早見秋實這麽想著,嘴都往下撇了。
見她這個表情,仁王雅治瞭然,「不好吃啊。」
早見秋實點頭,表情戚然,「急需要一份美味覆蓋掉剛剛的口感。」
肚子餓加上吃到不好吃的章魚燒讓她的心情一下子變差了,鼓起腮幫,小聲說道:「都怪雅治!」
「什麽?」
「我們本來可以趕上晚飯的!」
仁王雅治自覺心虛,輕咳了一聲,望向附近的攤販,「要吃烤魷魚嗎?炒麵呢?」
「我要吃巧克力香蕉派。」
「我去排隊買。」
幸好,巧克力香蕉派很好吃,這讓早見秋實變差的心情有所好轉。
早見秋實習慣性的給仁王雅治投餵了一半,然後舔了舔沾上巧克力醬的指尖。
下一秒,一張濕紙巾搭上她的手。
仁王雅治抓著她的手,一點點將指尖擦乾淨,嘆了口氣,突然說道:「我想接吻了。」
「欸?」
「不要舔手指……」
早見秋實滿臉茫然,但仁王雅治沒有繼續說下去。
似乎也覺得自己這麽說太無理取鬧,他最終說出口的是,「太髒了,不要舔。

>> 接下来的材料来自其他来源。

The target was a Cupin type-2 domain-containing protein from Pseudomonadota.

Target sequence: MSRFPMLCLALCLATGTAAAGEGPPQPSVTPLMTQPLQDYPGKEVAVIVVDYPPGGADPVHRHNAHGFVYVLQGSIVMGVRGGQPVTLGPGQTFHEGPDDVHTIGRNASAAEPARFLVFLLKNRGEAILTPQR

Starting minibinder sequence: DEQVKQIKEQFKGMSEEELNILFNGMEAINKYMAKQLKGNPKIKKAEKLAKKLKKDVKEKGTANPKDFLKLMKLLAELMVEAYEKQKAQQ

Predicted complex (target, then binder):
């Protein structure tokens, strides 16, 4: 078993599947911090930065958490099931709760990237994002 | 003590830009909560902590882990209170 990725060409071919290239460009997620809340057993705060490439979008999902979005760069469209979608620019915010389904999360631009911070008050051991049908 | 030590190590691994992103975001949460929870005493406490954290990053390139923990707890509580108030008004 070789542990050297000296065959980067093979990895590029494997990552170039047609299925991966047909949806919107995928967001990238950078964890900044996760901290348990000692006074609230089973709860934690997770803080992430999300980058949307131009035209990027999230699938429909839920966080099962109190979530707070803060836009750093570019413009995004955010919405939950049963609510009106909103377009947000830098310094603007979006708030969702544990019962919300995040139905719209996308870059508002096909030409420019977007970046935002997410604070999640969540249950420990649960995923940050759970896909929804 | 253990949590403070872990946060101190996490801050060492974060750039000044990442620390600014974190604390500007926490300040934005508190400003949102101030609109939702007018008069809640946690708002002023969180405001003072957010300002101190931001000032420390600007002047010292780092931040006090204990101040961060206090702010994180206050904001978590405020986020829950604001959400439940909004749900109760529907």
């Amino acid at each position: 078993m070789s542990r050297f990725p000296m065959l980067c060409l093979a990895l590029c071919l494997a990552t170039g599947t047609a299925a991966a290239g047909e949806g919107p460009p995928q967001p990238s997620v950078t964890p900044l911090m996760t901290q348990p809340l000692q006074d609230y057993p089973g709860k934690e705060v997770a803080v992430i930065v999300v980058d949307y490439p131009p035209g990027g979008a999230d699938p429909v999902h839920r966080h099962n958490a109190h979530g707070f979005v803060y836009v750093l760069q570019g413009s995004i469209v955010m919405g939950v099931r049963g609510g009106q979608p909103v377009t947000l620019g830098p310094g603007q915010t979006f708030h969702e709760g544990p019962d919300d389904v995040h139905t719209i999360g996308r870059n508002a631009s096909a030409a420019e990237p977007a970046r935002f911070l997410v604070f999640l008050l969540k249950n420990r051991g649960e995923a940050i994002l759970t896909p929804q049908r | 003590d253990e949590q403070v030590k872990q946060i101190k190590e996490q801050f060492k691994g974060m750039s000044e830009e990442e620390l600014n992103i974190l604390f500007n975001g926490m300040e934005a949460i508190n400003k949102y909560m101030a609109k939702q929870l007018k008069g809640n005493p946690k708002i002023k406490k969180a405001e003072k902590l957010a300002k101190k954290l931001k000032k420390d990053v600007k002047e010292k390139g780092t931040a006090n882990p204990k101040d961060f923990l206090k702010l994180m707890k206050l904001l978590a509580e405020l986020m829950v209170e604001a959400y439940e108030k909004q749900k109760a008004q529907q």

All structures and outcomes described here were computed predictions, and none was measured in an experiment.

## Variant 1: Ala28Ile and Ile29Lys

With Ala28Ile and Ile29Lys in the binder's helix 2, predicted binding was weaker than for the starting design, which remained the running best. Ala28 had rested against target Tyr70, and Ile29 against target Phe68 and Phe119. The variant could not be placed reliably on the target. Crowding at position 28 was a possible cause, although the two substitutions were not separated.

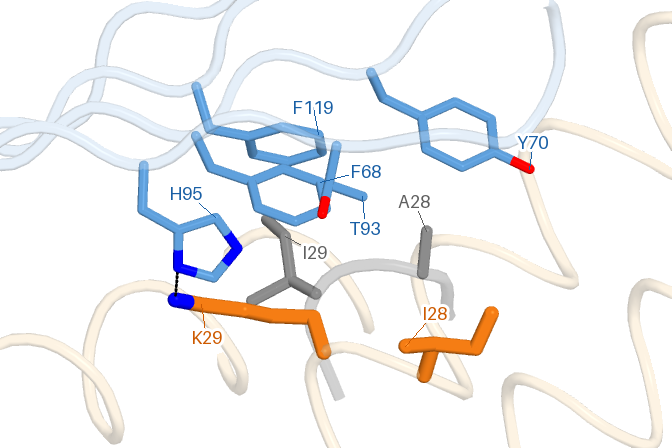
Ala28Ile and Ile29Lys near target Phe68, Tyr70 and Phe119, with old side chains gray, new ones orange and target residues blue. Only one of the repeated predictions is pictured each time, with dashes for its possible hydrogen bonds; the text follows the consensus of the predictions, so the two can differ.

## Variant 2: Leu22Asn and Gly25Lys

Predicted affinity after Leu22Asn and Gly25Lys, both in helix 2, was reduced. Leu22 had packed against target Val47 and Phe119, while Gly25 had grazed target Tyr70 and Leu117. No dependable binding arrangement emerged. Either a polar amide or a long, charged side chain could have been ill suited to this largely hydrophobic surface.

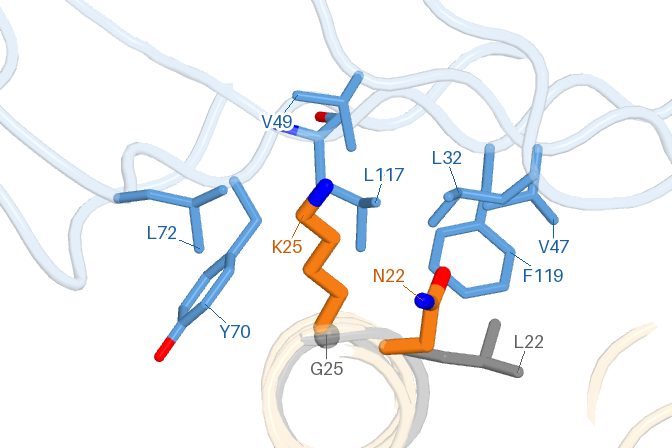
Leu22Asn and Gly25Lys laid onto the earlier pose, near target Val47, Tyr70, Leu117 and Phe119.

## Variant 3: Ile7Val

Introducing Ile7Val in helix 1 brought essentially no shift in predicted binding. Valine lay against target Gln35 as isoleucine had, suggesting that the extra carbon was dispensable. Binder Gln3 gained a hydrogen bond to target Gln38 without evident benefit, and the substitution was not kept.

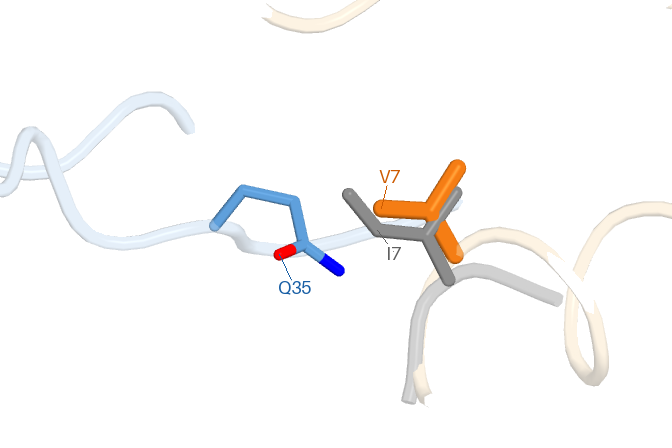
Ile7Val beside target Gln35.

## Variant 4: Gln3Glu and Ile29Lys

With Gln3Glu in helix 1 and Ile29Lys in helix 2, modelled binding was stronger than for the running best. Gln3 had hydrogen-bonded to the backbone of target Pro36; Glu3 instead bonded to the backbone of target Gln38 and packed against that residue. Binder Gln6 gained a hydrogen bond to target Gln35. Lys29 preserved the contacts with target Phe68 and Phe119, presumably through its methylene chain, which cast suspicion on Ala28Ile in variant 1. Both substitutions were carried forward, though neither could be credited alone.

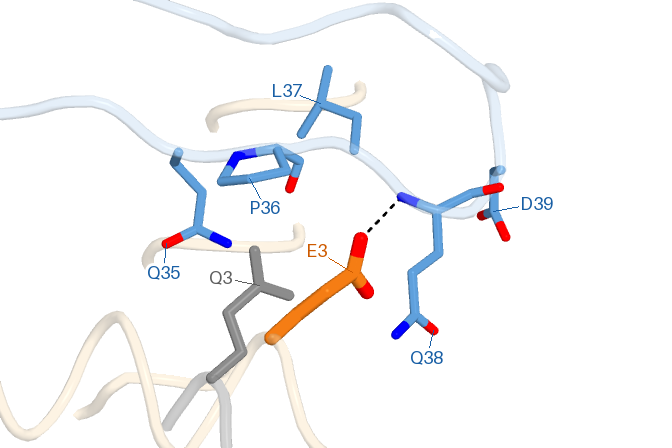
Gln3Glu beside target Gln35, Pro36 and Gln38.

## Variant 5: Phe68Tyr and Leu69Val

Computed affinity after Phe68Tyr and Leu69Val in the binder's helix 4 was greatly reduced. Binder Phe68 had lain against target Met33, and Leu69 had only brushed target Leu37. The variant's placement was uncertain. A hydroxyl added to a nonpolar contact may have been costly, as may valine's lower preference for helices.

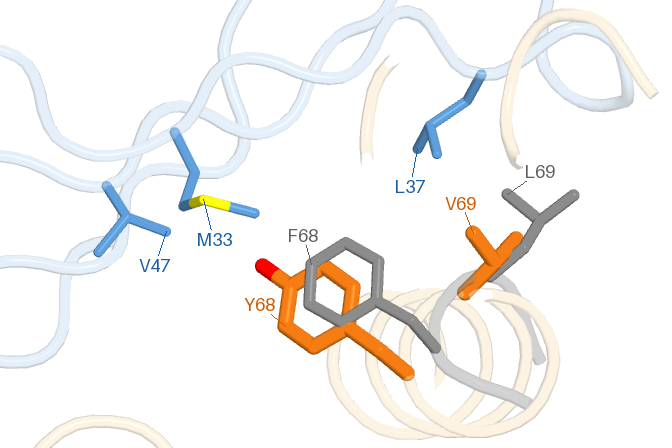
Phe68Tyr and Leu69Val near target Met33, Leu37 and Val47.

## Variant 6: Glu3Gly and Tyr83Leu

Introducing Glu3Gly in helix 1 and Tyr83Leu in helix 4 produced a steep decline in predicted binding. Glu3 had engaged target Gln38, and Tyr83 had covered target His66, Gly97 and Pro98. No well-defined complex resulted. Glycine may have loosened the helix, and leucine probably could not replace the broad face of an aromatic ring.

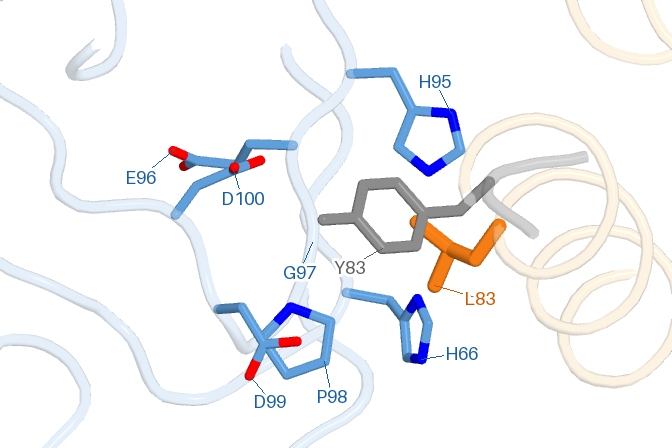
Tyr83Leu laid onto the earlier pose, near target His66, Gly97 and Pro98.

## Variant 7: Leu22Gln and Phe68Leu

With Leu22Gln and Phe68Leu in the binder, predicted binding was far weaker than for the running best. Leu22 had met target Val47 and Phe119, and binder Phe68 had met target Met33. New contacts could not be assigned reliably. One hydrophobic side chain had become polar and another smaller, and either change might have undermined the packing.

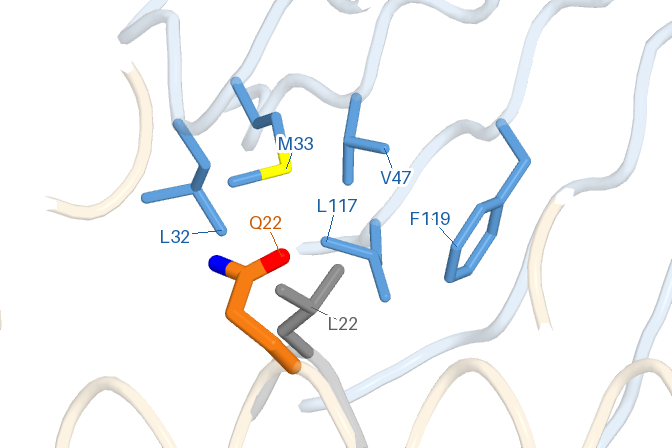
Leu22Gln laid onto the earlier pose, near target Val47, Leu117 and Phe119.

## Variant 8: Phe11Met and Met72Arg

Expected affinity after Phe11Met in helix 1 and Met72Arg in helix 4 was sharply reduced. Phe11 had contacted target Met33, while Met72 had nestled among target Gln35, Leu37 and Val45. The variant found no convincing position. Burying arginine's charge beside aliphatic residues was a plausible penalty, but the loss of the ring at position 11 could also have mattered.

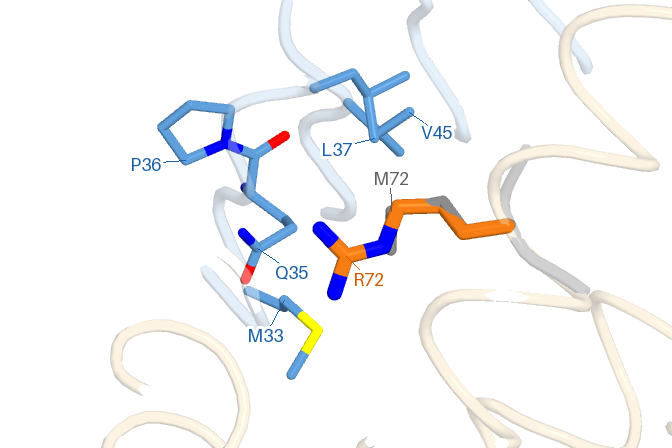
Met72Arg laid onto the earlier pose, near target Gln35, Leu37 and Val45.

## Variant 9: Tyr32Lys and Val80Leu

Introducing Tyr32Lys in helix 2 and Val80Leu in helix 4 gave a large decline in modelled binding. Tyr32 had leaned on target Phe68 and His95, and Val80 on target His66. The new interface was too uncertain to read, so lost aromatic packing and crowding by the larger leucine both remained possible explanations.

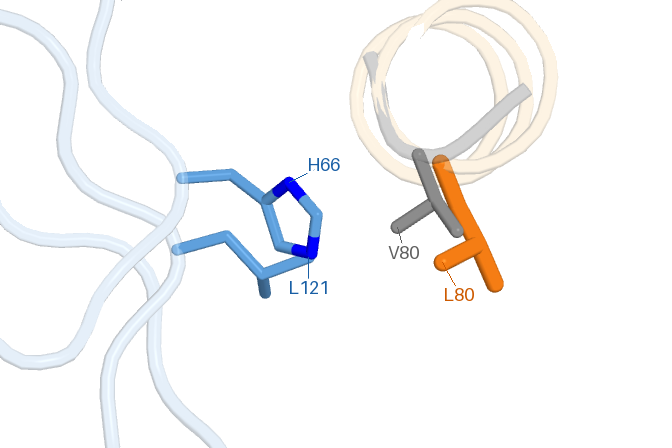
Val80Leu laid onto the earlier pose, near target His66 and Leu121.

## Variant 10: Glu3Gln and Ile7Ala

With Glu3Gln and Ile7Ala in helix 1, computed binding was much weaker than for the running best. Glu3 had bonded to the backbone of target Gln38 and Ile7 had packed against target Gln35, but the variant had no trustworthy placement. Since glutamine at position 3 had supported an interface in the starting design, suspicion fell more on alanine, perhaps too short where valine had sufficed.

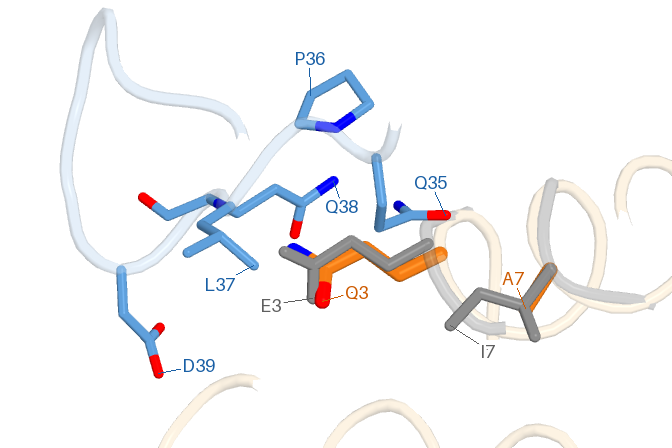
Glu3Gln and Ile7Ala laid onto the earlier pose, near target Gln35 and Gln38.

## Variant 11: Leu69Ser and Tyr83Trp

」
早見秋實擡眸看了看人,隨即盯著自己被擦拭乾淨的手指,若有所思地問:「雅治,你剛剛是在想那種事吧?」
仁王雅治沒有回答,「要去撈金魚嗎?」
「不要,我從小到大都沒有養活過金魚。」早見秋實不假思索的回答完,追問道,「雅治,你剛剛就是在想那種事情對吧?」
兩人四目相對,仁王雅治率先側過臉,耳根通紅,「……嗯。」
將答案追問出來的早見秋實也紅了臉。
食髓知味,剛開葷總是經不起挑逗的。
而這種所謂的挑逗,往往很可能只是一句話或者一個尋常的舉動。
早見秋實伸手,在仁王雅治掌心處輕輕撓動了一下,「那……那要找地方接吻嘛?」
「要試試在這裡接吻嗎?」仁王雅治反握住她作亂的指尖捏了捏,湊近耳邊小聲問。
早見秋實的表情一下子變得有點一言難盡,她稍微拉開了些距離,望著仁王雅治的表情仔細打量了一番,問道:「雅治,你是認真的嗎?」
在擁擠的人群中接吻,就算只是短暫的觸碰一下,都絕對吸引視線。
仁王雅治用實際行動回答了她這個問題。
鼎沸的人聲突然就消失了,只剩下「撲通撲通」的心跳聲以及撲灑於臉上熟悉的氣息。